Entries taken from a collection
□ □ □ □ □
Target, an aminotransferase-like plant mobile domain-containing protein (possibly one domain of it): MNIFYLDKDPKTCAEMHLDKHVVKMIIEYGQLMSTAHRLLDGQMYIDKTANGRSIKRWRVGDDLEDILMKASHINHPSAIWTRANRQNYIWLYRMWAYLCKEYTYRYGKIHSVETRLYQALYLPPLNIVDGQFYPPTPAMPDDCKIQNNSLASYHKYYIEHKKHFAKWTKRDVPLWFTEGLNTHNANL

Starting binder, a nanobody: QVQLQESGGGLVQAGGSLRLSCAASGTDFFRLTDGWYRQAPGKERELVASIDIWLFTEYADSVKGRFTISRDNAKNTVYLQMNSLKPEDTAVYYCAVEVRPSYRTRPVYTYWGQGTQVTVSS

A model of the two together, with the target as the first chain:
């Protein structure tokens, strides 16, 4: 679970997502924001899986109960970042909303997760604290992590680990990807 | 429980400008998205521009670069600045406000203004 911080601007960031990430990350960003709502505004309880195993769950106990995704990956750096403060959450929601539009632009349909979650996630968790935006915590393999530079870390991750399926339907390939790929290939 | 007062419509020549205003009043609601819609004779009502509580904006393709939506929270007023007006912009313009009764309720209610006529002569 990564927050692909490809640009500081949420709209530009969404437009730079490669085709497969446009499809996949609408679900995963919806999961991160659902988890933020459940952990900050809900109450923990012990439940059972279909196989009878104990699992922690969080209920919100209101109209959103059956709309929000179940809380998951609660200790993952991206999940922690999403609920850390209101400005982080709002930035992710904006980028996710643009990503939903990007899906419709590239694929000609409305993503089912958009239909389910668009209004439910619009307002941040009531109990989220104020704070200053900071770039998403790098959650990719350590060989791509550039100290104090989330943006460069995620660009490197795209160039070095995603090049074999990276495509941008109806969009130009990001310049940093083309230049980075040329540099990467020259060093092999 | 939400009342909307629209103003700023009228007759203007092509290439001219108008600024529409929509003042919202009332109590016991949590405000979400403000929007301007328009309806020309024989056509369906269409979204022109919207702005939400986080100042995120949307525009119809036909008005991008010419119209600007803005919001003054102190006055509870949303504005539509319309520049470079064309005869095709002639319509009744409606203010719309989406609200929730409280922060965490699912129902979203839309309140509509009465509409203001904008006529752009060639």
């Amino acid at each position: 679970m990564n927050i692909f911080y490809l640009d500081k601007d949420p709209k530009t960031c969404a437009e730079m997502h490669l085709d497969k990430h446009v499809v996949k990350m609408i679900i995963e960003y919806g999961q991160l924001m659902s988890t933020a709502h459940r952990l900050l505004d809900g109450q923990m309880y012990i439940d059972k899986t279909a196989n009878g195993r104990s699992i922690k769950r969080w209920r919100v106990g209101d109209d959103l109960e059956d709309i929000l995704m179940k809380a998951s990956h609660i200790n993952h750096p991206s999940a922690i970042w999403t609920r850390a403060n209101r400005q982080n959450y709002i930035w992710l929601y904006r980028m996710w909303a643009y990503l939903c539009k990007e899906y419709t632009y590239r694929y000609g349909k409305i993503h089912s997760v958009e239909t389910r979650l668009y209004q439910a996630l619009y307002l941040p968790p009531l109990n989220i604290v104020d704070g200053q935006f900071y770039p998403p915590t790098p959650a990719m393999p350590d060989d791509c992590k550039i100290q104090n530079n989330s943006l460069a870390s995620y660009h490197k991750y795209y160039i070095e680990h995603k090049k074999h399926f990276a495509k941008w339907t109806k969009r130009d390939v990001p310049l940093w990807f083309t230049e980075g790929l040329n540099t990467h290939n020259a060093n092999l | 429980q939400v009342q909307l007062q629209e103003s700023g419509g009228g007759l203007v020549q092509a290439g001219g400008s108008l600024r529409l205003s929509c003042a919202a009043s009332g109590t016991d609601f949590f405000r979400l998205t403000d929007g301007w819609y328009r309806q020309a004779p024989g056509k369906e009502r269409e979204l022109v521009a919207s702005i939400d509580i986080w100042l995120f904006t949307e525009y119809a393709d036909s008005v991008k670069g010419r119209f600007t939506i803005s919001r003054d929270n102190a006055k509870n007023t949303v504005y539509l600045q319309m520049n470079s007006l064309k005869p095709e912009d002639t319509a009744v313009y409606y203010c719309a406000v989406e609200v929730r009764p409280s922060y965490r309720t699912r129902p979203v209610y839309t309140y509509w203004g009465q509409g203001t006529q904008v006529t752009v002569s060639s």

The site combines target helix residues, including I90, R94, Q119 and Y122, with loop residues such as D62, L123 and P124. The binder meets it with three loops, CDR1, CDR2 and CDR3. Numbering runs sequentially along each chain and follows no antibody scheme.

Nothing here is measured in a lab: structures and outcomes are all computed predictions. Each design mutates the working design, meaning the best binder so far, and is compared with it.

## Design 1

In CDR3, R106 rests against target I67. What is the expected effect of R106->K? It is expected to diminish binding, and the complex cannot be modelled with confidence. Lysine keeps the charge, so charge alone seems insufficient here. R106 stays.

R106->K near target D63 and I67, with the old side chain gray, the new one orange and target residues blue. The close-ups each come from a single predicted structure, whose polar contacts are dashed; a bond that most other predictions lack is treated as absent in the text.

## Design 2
□ □ □ □ □
• Task directions: Give back, word for word, the lines from the one with "## Design 1" through the last line of the entries, both included, and no other line.

• Task answer:
## Design 1

In CDR3, R106 rests against target I67. What is the expected effect of R106->K? It is expected to diminish binding, and the complex cannot be modelled with confidence. Lysine keeps the charge, so charge alone seems insufficient here. R106 stays.

R106->K near target D63 and I67, with the old side chain gray, the new one orange and target residues blue. The close-ups each come from a single predicted structure, whose polar contacts are dashed; a bond that most other predictions lack is treated as absent in the text.

## Design 2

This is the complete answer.